Nous vivons dans une bulle
Elle est dans sa bulle... Il est dans son monde.
J'entends ces expressions souvent comme si c'était spécial... Mais nous le sommes tous, nous ne réalisons simplement pas à quel point.
Pour nous les postulats d'après lesquels nous vivons sont justes, mais notre voisin peut vivre avec une vision du monde très différente.
Mon père avait un cousin, Antoine, qui était père missionnaire en Malaisie. Je me souviens d'une de ses visites quand j'étais enfant, où il nous avait rapporté des pyjamas brodés. Mais ce n'est pas seulement pour cela que je m'en souviens.
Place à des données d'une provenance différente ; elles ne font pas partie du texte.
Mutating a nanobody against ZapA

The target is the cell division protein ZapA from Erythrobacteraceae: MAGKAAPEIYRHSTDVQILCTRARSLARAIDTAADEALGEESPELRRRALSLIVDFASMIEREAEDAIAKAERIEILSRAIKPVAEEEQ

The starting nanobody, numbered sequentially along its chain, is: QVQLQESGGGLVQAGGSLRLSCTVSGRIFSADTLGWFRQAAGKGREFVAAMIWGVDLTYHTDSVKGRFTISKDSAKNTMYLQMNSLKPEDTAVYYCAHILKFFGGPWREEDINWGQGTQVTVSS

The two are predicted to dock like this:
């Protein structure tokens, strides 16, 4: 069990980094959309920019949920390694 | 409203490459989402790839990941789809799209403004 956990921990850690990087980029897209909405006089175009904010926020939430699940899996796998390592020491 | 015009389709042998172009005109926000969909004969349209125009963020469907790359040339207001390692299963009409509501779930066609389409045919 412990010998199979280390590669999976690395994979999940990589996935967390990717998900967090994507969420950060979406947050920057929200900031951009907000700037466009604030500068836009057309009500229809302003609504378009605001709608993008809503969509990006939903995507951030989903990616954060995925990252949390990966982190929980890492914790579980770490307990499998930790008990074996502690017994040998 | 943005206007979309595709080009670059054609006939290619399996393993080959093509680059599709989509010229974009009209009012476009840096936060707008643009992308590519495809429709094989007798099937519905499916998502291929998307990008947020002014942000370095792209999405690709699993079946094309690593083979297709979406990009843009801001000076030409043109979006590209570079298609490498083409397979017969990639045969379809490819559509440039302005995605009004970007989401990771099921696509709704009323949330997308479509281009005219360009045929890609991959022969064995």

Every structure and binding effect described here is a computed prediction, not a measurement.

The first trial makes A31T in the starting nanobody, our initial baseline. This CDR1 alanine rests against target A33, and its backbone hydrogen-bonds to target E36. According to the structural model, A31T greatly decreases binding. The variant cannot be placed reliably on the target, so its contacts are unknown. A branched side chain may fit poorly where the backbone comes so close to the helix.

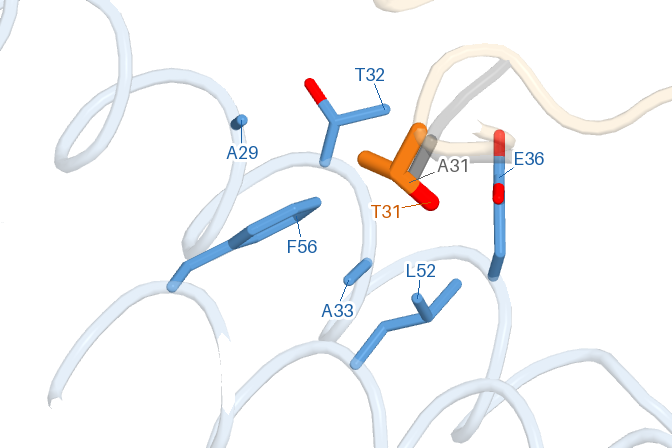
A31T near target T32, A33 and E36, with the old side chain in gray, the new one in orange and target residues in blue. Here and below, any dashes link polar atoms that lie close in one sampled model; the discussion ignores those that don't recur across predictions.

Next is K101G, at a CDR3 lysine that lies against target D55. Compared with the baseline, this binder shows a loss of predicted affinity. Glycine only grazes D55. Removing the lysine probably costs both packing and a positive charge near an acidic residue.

Il avait fait un rot bien sonore à la fin du repas, et s'était confondu en excuses. Puis, il nous avait expliqué comment à son arrivée en Malaisie, il lui avait fallu apprendre à roter à la fin du repas, parce que sinon il contrariait ses hôtes. Il avait maintenant le problème inverse, en France.
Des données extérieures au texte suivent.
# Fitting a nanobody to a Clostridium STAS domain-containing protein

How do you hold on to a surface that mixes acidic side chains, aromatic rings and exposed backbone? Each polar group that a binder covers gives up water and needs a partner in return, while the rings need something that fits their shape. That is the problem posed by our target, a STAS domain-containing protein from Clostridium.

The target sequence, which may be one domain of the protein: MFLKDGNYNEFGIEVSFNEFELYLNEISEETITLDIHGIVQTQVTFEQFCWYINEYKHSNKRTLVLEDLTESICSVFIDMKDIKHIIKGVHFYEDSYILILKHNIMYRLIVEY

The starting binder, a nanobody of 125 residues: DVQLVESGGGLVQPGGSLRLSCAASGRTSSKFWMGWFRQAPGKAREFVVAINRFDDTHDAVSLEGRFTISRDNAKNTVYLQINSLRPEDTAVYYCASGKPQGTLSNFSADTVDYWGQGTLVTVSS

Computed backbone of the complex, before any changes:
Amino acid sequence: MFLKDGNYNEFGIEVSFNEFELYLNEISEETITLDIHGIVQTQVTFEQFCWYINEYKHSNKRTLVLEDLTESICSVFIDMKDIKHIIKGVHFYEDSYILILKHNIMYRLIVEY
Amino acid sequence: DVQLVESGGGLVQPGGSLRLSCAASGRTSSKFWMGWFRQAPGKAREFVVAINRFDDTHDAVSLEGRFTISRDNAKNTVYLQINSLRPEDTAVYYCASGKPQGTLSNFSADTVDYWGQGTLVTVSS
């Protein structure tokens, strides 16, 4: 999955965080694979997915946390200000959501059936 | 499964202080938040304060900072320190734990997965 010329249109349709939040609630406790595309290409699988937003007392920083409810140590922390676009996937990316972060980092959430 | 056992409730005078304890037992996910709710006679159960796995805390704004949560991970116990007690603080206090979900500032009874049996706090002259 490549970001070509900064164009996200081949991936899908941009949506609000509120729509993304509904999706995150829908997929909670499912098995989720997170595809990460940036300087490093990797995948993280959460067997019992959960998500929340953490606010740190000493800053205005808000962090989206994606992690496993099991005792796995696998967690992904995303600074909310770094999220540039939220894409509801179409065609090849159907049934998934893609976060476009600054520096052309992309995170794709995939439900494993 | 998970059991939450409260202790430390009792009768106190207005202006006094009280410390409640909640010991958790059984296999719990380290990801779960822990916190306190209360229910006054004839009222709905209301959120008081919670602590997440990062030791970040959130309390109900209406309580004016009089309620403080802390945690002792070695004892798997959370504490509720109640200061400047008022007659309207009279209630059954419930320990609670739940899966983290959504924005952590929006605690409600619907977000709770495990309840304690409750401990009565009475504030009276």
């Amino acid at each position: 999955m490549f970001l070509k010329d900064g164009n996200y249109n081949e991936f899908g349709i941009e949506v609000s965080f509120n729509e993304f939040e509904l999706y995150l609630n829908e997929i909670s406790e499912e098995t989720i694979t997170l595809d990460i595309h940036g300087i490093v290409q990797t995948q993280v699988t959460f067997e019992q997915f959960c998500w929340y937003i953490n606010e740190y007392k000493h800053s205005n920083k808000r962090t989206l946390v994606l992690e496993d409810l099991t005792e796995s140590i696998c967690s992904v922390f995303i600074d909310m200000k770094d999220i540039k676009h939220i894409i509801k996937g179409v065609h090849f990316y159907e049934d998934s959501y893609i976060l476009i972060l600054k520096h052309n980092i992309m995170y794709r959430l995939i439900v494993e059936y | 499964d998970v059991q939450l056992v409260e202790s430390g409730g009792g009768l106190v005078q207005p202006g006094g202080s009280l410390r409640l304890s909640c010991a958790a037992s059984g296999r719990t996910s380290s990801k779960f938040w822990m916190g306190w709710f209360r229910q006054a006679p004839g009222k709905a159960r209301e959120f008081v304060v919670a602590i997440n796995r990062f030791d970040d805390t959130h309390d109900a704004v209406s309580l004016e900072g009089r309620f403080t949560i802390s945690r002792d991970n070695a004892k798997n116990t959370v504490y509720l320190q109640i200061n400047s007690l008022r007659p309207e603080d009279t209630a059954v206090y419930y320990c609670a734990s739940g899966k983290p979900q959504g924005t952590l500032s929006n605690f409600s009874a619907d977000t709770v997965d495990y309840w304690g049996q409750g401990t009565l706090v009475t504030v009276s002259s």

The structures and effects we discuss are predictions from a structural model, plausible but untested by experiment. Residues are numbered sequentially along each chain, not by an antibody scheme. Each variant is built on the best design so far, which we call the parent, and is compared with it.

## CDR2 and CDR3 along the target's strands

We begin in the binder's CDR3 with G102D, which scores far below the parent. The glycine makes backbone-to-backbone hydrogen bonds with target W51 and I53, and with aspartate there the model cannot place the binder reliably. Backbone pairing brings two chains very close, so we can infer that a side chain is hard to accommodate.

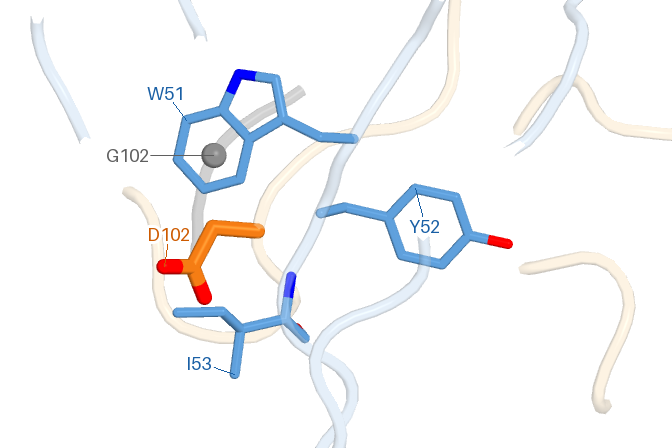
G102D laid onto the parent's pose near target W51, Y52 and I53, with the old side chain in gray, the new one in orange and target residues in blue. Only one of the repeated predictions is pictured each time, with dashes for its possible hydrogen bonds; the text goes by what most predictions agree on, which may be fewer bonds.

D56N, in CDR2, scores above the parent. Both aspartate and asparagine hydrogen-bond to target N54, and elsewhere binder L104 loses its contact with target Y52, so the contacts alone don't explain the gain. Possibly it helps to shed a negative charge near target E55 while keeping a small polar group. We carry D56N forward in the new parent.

J'ai toujours trouvé cela fascinant, ces différences entre les cultures. Quand j'habitais en Angleterre on me surnommait parfois la grenouille, parce que pour les anglais il était impensable de manger des grenouilles et des escargots. Avec internet et la mondialisation les possibilités se multiplient et les esprits s'ouvrent maintenant à de nouvelles options, comme le fait de manger des insectes qui ne parait plus si étrange pour les européens.
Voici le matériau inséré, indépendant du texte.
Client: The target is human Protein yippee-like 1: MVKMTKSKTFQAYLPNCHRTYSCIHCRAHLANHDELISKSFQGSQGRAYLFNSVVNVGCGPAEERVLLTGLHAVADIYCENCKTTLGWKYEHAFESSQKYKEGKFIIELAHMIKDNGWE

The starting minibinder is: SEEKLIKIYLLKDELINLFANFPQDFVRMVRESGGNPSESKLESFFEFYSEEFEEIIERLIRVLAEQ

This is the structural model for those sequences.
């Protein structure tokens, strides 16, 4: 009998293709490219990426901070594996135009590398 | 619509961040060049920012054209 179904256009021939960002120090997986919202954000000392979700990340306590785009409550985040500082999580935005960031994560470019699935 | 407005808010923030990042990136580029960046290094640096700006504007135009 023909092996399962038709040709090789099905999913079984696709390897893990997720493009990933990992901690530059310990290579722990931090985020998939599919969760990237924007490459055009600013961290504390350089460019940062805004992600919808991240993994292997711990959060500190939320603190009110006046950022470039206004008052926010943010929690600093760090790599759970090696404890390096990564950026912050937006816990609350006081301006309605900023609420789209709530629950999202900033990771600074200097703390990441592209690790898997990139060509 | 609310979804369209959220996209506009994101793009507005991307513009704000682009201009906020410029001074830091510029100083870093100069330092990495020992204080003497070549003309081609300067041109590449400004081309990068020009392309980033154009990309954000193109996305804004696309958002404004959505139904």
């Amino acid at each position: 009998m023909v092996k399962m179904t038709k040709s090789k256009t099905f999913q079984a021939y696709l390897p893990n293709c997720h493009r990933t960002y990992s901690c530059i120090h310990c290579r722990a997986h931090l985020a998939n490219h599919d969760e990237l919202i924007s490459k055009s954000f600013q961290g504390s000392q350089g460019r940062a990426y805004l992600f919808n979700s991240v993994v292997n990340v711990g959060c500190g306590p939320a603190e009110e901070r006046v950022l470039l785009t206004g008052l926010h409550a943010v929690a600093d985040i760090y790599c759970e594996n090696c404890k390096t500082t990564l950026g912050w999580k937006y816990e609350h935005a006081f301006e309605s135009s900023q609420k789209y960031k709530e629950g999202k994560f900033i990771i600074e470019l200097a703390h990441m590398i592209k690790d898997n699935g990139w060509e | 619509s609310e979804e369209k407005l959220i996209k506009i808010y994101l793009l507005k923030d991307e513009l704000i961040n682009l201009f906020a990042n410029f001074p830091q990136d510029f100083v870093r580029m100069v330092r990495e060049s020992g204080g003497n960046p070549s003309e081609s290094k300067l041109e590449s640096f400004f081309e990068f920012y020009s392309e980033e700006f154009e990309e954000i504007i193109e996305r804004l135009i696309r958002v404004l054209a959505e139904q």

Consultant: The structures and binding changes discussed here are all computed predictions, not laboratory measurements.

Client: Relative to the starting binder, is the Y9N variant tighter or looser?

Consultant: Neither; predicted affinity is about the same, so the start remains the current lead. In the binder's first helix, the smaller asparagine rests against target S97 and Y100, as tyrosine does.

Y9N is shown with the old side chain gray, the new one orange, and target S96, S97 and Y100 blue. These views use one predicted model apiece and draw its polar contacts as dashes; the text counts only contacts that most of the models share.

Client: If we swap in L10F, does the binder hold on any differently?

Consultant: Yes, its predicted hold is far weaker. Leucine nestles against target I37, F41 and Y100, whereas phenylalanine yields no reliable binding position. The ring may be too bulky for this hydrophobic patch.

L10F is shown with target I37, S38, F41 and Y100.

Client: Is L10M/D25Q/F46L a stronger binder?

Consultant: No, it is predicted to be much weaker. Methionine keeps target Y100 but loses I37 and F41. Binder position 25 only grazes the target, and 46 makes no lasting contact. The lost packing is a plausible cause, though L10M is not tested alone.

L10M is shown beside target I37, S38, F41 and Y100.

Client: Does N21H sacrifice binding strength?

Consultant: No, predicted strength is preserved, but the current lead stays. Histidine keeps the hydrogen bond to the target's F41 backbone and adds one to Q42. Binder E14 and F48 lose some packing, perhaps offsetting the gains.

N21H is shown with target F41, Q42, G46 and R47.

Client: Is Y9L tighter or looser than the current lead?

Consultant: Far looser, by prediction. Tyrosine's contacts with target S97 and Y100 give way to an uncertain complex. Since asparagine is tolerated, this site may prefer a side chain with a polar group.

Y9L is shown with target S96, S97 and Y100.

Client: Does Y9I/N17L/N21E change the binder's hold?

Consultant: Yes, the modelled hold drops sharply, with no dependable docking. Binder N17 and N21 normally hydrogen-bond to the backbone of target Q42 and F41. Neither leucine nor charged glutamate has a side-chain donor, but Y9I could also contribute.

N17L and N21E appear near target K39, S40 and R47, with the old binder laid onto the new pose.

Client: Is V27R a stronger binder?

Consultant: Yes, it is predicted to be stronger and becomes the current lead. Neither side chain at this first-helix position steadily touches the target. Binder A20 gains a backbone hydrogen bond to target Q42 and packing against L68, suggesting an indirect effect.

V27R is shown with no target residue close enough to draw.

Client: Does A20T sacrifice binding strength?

Nous ne voyons pas non plus que la langue avec laquelle nous avons grandi impacte aussi notre vision du monde. Apprendre à parler le français par exemple, c'est apprendre en grammaire que le masculin l'emporte, ce qui n'est pas le cas dans d'autres langues. Comment cela nous conditionne-t-il ?
En français, pour décrire le sentiment d'amour nous avons un seul mot. Alors qu'en grec il en existe sept, et en arabe classique, quatorze. Comment cela impacte la vision de la vie, je suis curieuse?
Nous oublions aussi que les mots que nous utilisons ne sont que des symboles, de ce qu'ils représentent. Des symboles sur lesquels nous nous sommes mis d'accord. Et ces symboles ont aussi un impact sur nous.
A quoi pensez-vous lorsque vous entendez entrepreneur? Et quand vous entendez entrepreneuse? C'est pourtant le même mot, masculin/féminin.
La carte n'est pas le territoire... Le monde qui est dans notre tête n'est pas le monde, c'est une représentaion du monde. Cette représentation est colorée par notre éducation, notre culture, notre parcours de vie, toutes les croyances que nous avons glanées en chemin. Notre inconscient filtre les millions de stimuli disponibles pour nous offrir une vision du monde qui correspond à ce que nous croyons et attendons.
Avant de juger son frère, il faut avoir marché plusieurs lunes dans ses mocassins, disent les indiens Lakotas.
Oui, il est primordial de prendre du recul, en nous souvenant que nous vivons chacun dans une bulle. Au final, la notre n'est pas mieux que celle de notre voisin, elle est juste différente.